23. Use of a polypeptide encoded by a nucleic acid molecule comprising at least one nucleic acid sequence selected from the group consisting of: a) A nucleic acid sequence encoding an antibody, functional fragment or functional analogue thereof that specifically recognizes polypeptides comprising amino acid sequences of SEQ ID No. 1, SEQ ID No. 2, SEQ ID No. 3, SEQ ID No. 4, SEQ ID No. 5, SEQ ID No. 8, a combination of SEQ ID Nos. 3, 4 and 5 or a combination of SEQ ID Nos. 8, 4 and 5; b) A nucleic acid sequence encoding an antibody, functional fragment or functional analogue thereof that specifically recognizes functional homologues and/or fragments of polypeptides comprising amino acid sequences of SEQ ID No. 1 or SEQ ID No. 2. as a diagnostic and/or therapeutic agent.

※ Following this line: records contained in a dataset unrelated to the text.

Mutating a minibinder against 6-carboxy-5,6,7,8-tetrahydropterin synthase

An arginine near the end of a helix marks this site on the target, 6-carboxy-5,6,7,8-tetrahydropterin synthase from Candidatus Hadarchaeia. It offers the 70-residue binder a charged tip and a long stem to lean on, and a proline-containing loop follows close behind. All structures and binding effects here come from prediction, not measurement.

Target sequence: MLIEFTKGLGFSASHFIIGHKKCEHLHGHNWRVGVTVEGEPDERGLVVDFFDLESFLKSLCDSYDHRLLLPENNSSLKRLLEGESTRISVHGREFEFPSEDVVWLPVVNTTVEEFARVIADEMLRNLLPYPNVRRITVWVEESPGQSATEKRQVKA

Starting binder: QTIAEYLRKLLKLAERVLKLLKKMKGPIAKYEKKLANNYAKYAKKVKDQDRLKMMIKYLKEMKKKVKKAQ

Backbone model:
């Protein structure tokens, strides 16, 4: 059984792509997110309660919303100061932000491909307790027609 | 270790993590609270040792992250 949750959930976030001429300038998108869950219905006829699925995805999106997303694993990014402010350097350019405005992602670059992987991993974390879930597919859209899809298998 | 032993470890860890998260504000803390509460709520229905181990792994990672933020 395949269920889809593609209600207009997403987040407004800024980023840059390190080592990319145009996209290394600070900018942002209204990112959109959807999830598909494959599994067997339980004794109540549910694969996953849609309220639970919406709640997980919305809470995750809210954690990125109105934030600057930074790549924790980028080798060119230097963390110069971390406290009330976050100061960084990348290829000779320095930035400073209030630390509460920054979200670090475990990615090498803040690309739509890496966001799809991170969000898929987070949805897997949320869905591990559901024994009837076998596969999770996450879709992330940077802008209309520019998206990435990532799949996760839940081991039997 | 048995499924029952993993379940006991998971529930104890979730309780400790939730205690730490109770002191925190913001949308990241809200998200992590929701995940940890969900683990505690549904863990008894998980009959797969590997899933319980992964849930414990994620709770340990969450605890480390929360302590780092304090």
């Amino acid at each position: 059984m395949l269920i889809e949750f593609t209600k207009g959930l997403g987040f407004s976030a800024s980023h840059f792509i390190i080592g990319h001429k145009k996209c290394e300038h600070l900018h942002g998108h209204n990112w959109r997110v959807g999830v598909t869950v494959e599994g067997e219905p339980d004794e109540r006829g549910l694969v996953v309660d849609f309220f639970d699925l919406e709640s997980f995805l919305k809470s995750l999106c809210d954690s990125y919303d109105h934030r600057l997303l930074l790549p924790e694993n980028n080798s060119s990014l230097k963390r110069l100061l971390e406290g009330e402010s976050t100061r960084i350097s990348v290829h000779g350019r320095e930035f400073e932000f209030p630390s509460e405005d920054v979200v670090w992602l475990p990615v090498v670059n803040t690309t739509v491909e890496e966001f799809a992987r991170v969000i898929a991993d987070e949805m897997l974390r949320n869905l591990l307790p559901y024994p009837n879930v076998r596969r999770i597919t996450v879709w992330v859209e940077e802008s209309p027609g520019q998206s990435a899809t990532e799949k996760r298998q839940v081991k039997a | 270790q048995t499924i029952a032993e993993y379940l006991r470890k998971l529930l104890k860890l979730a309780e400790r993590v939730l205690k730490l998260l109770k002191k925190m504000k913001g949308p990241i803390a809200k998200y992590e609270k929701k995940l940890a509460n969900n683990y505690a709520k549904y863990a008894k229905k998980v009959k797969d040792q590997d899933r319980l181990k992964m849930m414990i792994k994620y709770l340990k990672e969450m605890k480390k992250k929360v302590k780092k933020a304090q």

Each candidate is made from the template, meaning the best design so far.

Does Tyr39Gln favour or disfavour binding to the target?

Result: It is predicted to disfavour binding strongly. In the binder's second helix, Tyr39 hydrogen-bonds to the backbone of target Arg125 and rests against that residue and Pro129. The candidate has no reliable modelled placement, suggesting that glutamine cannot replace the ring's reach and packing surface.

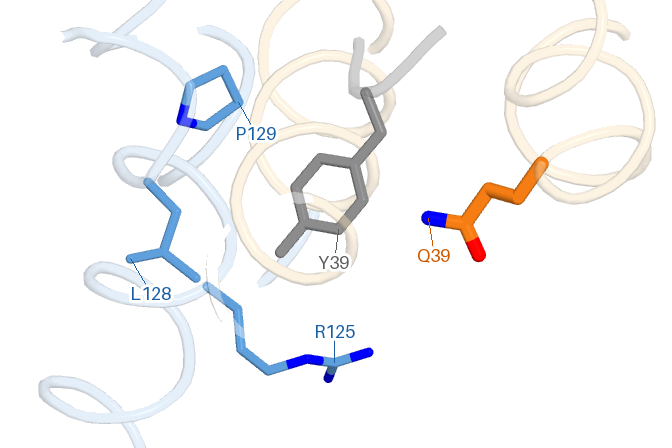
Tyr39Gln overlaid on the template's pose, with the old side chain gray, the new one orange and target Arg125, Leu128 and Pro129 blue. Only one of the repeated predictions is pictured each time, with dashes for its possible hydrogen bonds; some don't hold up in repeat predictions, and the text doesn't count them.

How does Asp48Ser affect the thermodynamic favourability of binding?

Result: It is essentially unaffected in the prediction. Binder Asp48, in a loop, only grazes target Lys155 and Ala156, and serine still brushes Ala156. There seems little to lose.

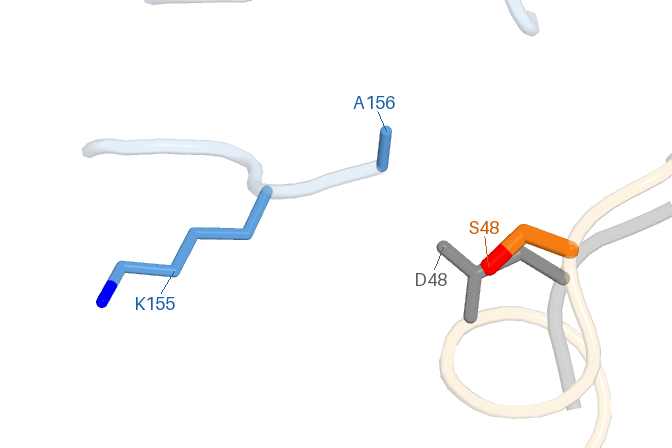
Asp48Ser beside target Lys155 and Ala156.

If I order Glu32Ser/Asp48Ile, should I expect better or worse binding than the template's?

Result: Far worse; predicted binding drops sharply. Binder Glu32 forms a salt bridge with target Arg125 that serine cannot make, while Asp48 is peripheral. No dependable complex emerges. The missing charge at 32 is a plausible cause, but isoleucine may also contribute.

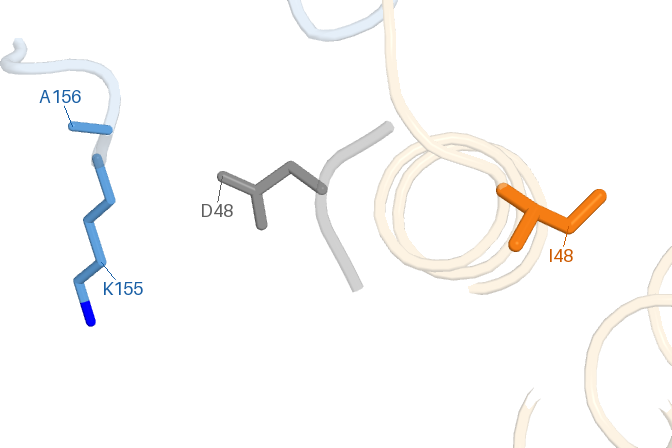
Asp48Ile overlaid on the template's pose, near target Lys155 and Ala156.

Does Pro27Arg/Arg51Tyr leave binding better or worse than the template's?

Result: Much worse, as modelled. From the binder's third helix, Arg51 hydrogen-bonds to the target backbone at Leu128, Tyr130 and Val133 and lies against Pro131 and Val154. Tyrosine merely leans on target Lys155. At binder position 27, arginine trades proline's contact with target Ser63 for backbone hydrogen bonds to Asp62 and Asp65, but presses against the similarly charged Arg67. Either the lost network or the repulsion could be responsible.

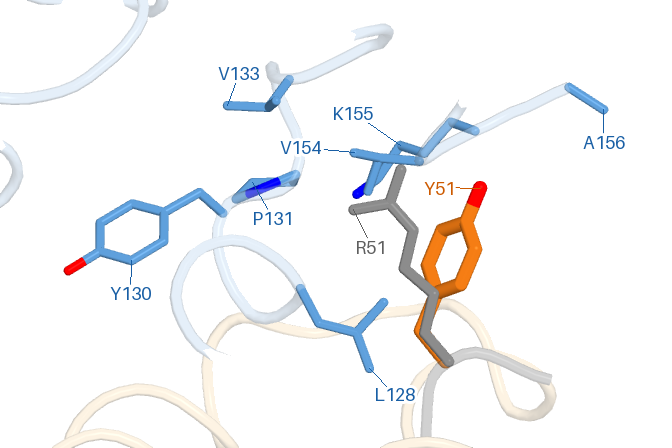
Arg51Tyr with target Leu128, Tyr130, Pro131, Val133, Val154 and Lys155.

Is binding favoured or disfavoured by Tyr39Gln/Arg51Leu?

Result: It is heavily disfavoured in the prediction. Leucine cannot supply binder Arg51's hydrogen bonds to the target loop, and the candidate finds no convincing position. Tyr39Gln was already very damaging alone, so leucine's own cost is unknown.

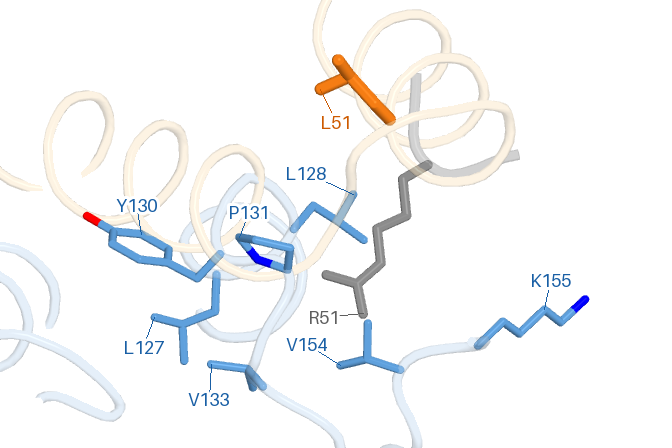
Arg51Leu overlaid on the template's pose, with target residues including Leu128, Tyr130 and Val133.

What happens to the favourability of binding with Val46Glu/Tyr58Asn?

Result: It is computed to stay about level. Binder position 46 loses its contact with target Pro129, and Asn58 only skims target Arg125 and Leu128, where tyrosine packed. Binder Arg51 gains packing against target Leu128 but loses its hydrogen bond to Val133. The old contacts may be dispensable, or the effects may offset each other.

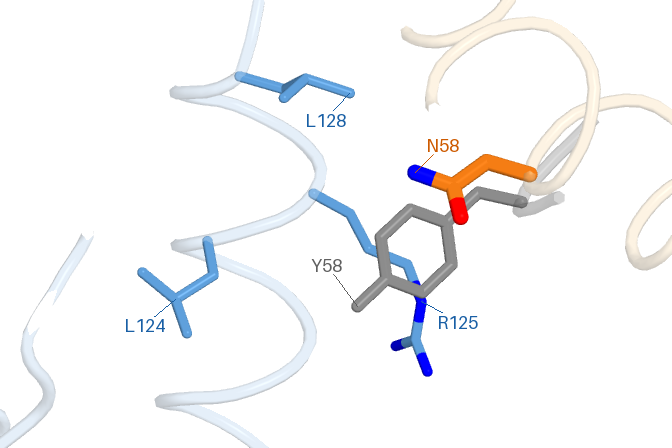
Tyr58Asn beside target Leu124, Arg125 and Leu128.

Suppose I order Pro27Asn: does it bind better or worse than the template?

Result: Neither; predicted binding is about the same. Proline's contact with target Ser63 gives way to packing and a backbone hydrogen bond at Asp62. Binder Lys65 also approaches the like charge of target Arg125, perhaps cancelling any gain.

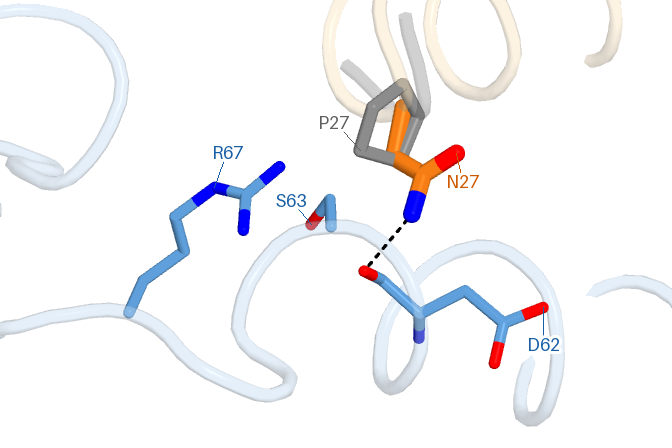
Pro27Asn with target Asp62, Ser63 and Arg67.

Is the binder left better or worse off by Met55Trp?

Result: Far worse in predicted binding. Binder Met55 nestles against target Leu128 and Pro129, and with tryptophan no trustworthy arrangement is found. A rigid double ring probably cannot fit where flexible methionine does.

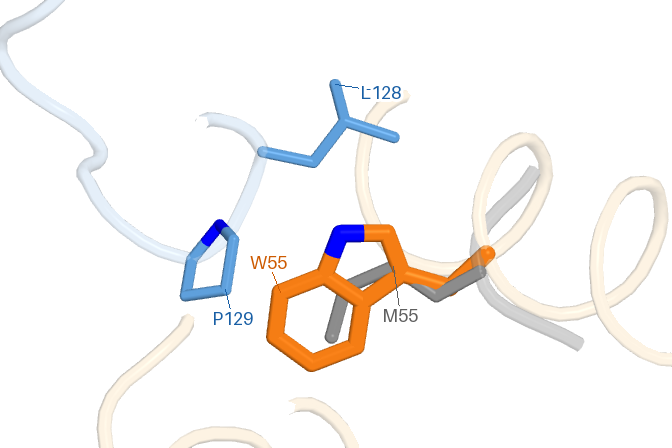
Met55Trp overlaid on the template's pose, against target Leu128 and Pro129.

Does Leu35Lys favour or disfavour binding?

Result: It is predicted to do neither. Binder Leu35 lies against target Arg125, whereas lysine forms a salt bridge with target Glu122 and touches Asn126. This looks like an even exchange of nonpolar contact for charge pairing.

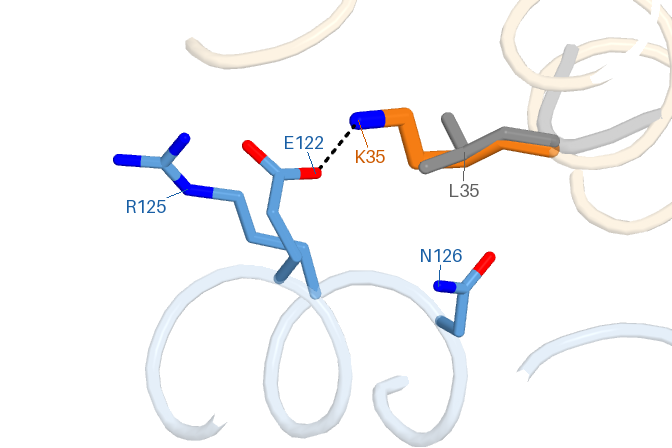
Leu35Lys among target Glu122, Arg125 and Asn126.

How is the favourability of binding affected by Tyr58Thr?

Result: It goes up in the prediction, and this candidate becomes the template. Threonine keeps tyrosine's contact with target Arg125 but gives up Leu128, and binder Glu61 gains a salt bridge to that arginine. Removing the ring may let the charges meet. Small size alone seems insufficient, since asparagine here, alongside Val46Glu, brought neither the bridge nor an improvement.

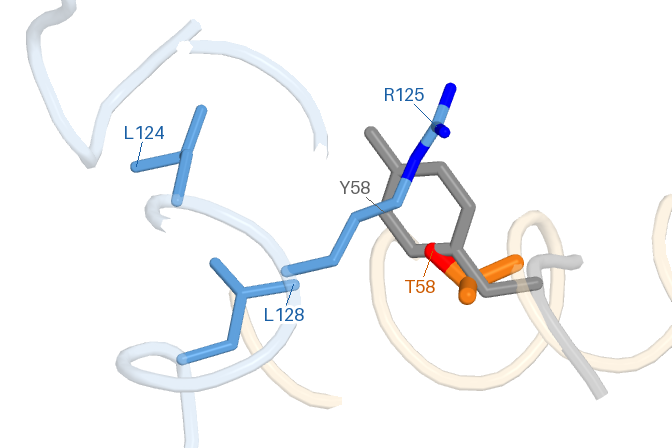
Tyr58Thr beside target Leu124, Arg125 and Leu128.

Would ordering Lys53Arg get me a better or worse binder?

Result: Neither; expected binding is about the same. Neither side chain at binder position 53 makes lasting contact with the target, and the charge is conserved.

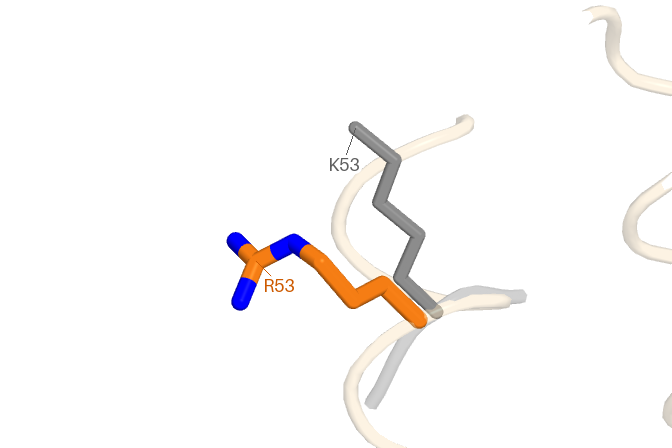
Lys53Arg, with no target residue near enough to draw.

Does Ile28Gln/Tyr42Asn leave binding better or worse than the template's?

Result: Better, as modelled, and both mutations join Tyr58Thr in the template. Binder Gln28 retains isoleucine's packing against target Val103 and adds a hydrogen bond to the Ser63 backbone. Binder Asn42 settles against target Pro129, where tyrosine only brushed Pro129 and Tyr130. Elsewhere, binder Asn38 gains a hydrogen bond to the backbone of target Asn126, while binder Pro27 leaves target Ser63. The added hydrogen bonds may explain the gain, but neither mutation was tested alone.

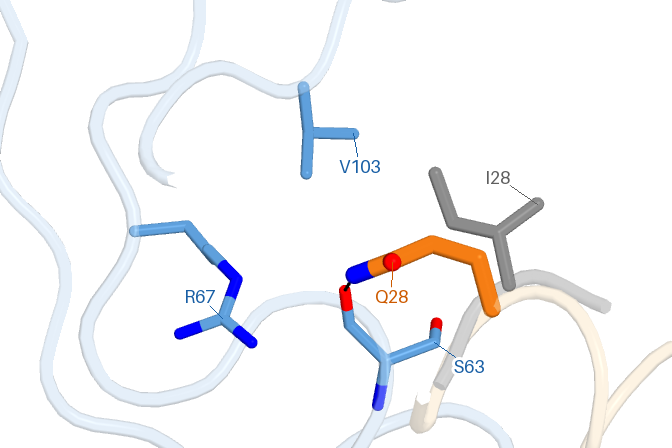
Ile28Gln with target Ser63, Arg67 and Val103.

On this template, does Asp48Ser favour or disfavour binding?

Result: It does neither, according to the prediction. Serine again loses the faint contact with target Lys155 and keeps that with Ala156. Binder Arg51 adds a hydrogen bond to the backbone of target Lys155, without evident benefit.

24. Method of identifying molecules which are capable of interfering with the inhibitory effect of any of the polypeptides in accordance with claim 6 on MyD 88 activity comprising at least the following steps: a) Providing at least one polypeptide encoded by a nucleic acid molecule comprising at least one nucleic acid sequence selected from the group consisting of: aa) Nucleic acid sequences encoding polypeptides comprising SEQ ID

No. 1, SEQ ID No. 2, SEQ ID No. 3, SEQ ID No. 4, SEQ ID No. 5, SEQ ID No. 8, a combination of SEQ ID Nos. 3, 4 and 5 or a combination of SEQ ID Nos. 8, 4 and 5; ba) Nucleic acid sequences coding for functional homologues and/or fragments of SEQ IDs No. 1 or 2; b) Determining the effect of said polypeptide on the activity of MyD88; c) Providing a molecule other than said polypeptide or MyD88; d) Determining the influence of said molecule on the effect of said polypeptide on the activity of MyD88.